Hong Kong: Asian markets surged today after European Central Bank chief Mario Draghi unveiled a plan to buy the bonds of troubled eurozone nations in a bid to tackle the region’s long-running debt crisis.
The bullish sentiment fuelled by Draghi’s announcement was increased by US data showing many more jobs than expected were created in the private sector last month, lifting hopes for the world’s number one economy.
Tokyo surged 2.20%, or 191.08 points, to 8,871.65, Seoul climbed 2.57%, or 48.34 points, to 1,929.58 and Sydney rose 0.30%, or 12.9 points, to 4,325.8.
In the afternoon Hong Kong jumped 2.50% and Shanghai soared 3.92%.
Draghi said yesterday the ECB would buy unlimited amounts of debt from troubled nations such as Spain and Italy in order to lower their cost of borrowing and help them get back on their feet – a scheme named “Outright Monetary Transactions”.
The OMTs “will enable us to address severe distortions in government bond markets which originate from, in particular, unfounded fears on the part of investors of the reversibility of the euro”, Draghi said.
“We will do whatever it takes” to keep the eurozone together, he added.
However, he said the purchases would depend on those countries asking for bailout cash and agreeing to undertake economic reforms.
The announcement “exceeded market expectations, which hasn’t happened for a long time,” said Dariusz Kowalczyk, senior economist and strategist at Credit Agricole in Hong Kong.
“It draws a line, for a while at least, under the issue of peripheral European debt,” he told Dow Jones Newswires.
The yield on benchmark 10-year Spanish bonds fell late yesterday to 6.0%, compared with close to 7.0% at the start of the week, while Italy’s borrowing costs were at 5.2%, from 5.7% days ago.
On forex markets the euro rallied in New York after the news, surging to a two-month high of US$1.2652 at one point before ending yesterday at US$1.2629.
In early Tokyo trade it bought US$1.2636. It also rose to 99.74 yen in Tokyo, from 99.60 yen late yesterday. It was trading around US$1.2602 and 98.85 yen before Draghi’s plan.
The dollar also rose today, to 78.92 yen from 78.85 yen late yesterday.
In the United States figures from payrolls company ADP yesterday showed private-sector employment rising by 201,000 in August, after an upwardly revised July gain of 173,000.
The jobs number was well above the average forecast of 143,000, and showed a strong increase of 29,000 in the key service sector from July, to 185,000.
Also lifting sentiment were figures from the Institute for Supply Management yesterday showing its monthly purchasing managers index for the services sector rose to 53.7 from 52.6 in July, scotching worries of a downturn. A reading above 50 indicates growth.

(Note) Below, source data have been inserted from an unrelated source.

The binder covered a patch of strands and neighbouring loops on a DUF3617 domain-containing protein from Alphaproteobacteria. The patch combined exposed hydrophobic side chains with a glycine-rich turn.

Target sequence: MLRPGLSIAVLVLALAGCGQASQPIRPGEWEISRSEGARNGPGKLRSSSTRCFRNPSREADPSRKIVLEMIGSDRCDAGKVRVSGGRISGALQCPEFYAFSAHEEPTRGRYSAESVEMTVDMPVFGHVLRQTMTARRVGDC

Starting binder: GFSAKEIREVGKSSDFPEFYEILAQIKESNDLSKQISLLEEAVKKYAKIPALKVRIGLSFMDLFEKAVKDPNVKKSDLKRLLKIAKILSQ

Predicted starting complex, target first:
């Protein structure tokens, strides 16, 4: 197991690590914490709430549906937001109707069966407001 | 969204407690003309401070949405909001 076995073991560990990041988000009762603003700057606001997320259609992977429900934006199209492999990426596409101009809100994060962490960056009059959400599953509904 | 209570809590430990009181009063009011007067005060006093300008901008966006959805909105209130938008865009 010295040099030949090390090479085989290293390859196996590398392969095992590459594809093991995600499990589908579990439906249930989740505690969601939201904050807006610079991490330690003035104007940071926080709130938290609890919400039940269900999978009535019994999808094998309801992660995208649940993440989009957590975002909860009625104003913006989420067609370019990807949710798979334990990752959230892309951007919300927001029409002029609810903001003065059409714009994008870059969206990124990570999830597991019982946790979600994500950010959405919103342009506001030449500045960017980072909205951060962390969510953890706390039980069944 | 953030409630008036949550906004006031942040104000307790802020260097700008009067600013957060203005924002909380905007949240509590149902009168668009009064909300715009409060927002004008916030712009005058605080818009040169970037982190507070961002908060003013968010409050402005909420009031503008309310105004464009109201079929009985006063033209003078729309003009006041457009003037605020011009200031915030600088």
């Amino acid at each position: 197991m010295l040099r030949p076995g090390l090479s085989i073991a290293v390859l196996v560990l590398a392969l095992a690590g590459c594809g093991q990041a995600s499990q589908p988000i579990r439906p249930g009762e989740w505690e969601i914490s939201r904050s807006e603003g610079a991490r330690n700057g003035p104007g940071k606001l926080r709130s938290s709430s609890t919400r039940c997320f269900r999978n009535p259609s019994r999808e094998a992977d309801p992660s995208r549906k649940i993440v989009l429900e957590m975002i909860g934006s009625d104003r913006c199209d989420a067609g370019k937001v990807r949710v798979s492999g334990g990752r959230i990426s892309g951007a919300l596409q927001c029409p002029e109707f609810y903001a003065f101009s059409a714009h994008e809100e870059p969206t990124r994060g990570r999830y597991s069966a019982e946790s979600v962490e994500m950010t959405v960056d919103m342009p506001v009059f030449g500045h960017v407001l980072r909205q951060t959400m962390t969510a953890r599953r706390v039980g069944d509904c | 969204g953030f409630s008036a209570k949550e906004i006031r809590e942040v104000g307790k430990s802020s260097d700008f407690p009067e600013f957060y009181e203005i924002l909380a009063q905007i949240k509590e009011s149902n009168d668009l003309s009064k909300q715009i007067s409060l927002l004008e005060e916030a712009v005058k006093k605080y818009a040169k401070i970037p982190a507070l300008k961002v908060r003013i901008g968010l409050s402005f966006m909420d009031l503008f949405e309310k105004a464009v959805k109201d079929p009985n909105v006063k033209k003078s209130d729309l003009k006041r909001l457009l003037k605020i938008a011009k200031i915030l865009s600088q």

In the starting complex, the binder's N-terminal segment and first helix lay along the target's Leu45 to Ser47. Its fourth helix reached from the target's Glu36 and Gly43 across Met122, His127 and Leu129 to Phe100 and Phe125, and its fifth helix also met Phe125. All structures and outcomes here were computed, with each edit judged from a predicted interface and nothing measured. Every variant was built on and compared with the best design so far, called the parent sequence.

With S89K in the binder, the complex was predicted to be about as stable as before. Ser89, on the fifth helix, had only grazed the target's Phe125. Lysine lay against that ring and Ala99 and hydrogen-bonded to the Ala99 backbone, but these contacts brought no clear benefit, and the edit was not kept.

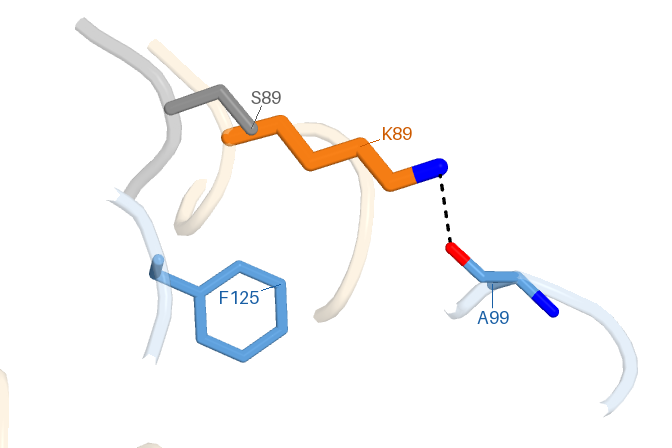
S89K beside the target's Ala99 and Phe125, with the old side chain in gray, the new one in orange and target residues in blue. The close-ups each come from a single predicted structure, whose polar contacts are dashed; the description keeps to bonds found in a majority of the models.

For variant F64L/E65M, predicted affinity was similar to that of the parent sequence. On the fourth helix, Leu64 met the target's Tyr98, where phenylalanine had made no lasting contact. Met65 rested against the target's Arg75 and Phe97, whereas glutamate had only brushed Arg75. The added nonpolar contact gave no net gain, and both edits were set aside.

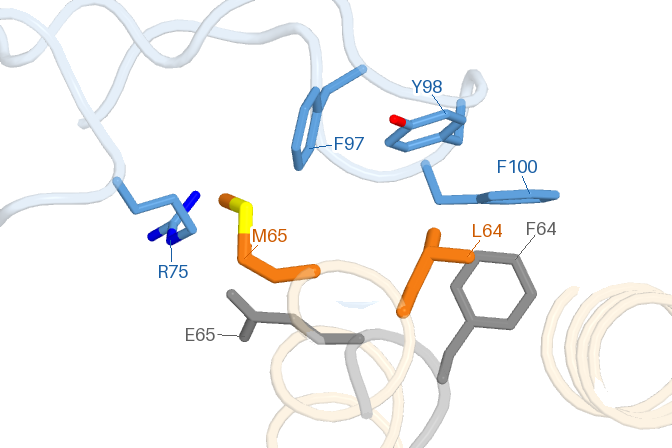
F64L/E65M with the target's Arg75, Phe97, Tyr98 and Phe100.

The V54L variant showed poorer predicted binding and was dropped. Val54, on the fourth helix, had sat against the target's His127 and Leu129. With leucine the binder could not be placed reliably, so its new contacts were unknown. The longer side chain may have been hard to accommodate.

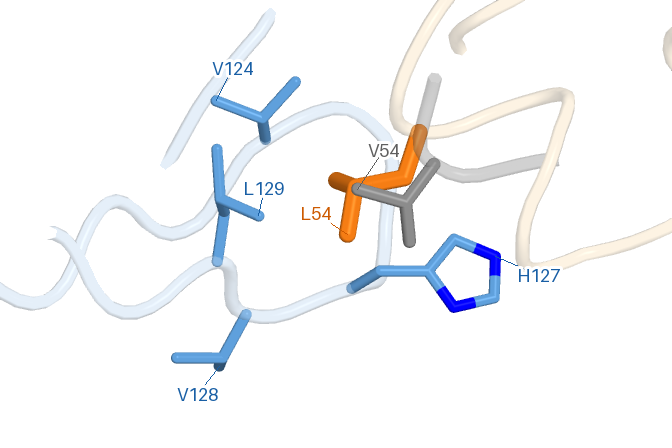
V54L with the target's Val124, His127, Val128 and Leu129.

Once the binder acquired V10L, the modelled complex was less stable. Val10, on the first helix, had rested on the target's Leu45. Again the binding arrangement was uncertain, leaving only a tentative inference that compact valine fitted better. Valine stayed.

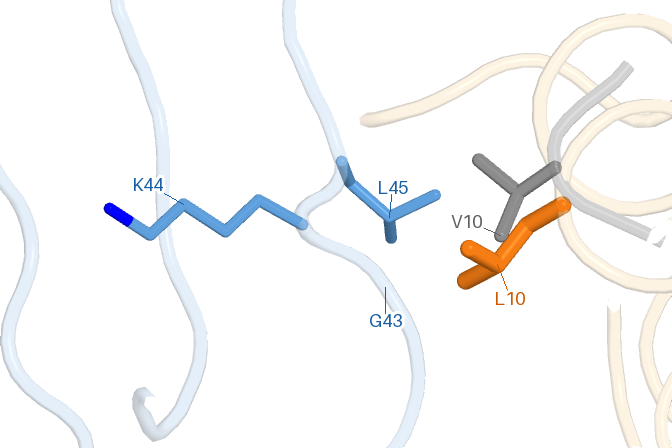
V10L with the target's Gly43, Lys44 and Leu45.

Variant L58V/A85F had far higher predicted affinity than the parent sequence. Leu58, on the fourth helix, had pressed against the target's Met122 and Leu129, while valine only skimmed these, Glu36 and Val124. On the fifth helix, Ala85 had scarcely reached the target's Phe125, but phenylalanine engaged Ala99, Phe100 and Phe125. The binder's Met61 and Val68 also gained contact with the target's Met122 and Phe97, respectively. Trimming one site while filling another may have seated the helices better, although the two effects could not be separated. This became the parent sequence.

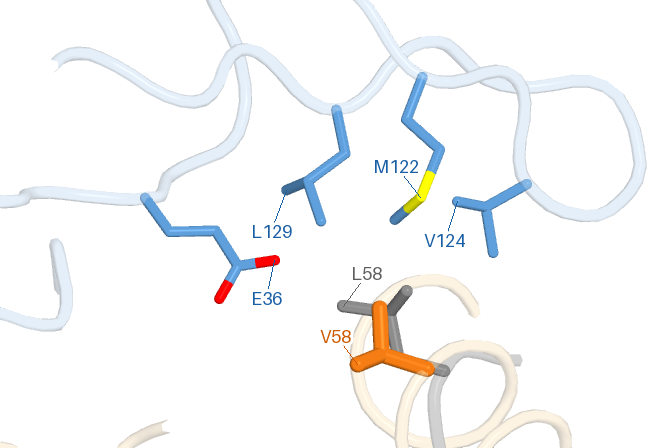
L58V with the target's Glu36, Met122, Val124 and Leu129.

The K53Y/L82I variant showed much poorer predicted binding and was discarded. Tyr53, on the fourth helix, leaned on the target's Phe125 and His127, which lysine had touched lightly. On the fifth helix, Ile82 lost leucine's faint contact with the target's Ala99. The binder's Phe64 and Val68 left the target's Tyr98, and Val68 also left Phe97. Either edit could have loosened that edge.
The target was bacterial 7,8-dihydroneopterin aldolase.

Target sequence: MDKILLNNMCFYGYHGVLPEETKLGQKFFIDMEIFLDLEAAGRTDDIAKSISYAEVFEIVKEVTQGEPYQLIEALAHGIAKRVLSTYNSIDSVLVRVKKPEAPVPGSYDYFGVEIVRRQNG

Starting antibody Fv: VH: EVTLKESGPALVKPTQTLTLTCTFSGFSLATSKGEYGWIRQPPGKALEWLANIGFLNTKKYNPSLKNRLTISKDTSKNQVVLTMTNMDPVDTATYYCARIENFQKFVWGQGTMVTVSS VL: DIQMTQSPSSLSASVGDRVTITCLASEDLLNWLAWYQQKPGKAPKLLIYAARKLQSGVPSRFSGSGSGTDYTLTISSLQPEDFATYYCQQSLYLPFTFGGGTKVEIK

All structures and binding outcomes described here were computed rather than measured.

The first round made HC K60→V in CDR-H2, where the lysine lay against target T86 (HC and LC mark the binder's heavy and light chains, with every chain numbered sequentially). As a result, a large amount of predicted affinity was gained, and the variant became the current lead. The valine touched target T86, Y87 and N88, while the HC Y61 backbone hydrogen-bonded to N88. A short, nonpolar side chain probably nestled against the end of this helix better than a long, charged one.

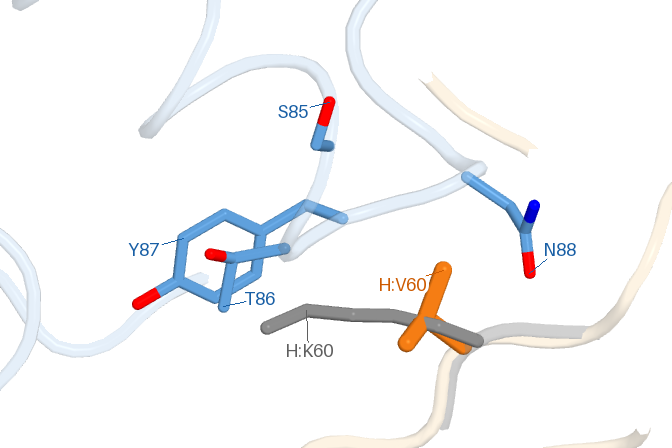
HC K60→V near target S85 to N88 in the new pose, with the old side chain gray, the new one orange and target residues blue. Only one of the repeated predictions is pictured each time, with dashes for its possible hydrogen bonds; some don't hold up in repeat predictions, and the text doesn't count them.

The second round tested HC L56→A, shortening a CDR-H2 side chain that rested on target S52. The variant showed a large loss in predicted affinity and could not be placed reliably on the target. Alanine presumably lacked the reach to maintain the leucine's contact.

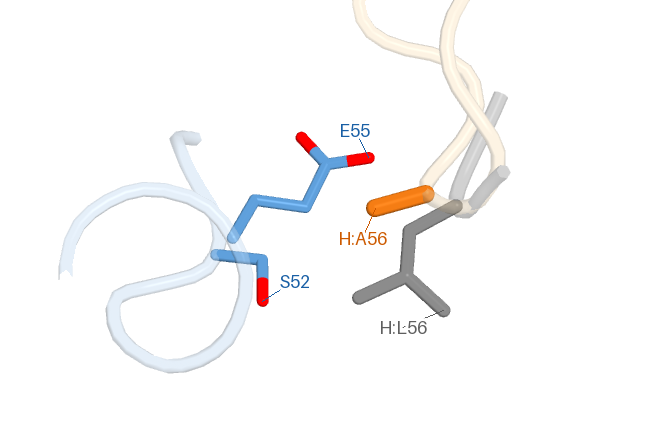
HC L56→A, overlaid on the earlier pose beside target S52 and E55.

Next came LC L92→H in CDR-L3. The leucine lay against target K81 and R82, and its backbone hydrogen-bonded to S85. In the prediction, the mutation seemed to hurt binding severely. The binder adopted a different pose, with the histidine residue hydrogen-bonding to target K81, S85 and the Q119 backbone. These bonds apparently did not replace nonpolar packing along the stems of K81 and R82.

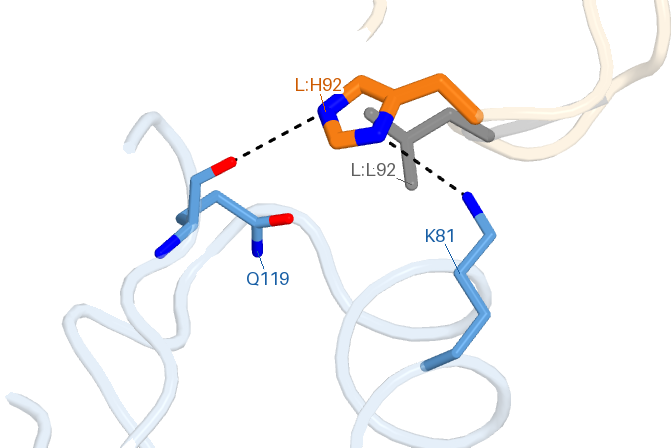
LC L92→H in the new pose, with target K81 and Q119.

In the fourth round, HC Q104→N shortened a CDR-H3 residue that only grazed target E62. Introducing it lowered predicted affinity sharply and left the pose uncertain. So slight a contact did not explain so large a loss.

On Wall Street the Dow climbed 1.87% and the S&P 500 advanced 2.04% – both to their highest levels since December 2007. The Nasdaq surged 2.17%.
Eyes are now on non-farm payrolls data to be released later today, which traders said were also “pointing to quite a strong read as well”.
On oil markets New York’s main contract, light sweet crude for delivery in October slipped 34 US cents to uS$95.20 a barrel and Brent North Sea crude for October shed 20 uS cents to US$113.29.
Gold was at US$1,693.40 at 0600 GMT compared with US$1,708.24 yesterday.
In other markets:
- Taipei rose 1.34%, or 98.19 points, to 7,424.91. TSMC gained 3.33% to Tw$83.8 while Hon Hai Precision was 0.68% higher at Tw$89.0.
- Wellington closed 0.78%, or 28.64 points, higher at 3,722.18. Fletcher Building was up 0.3% at NZ$6.50 and Air New Zealand gained 1.4% to NZ$1.13 but Telecom fell 0.6% to NZ$2.48.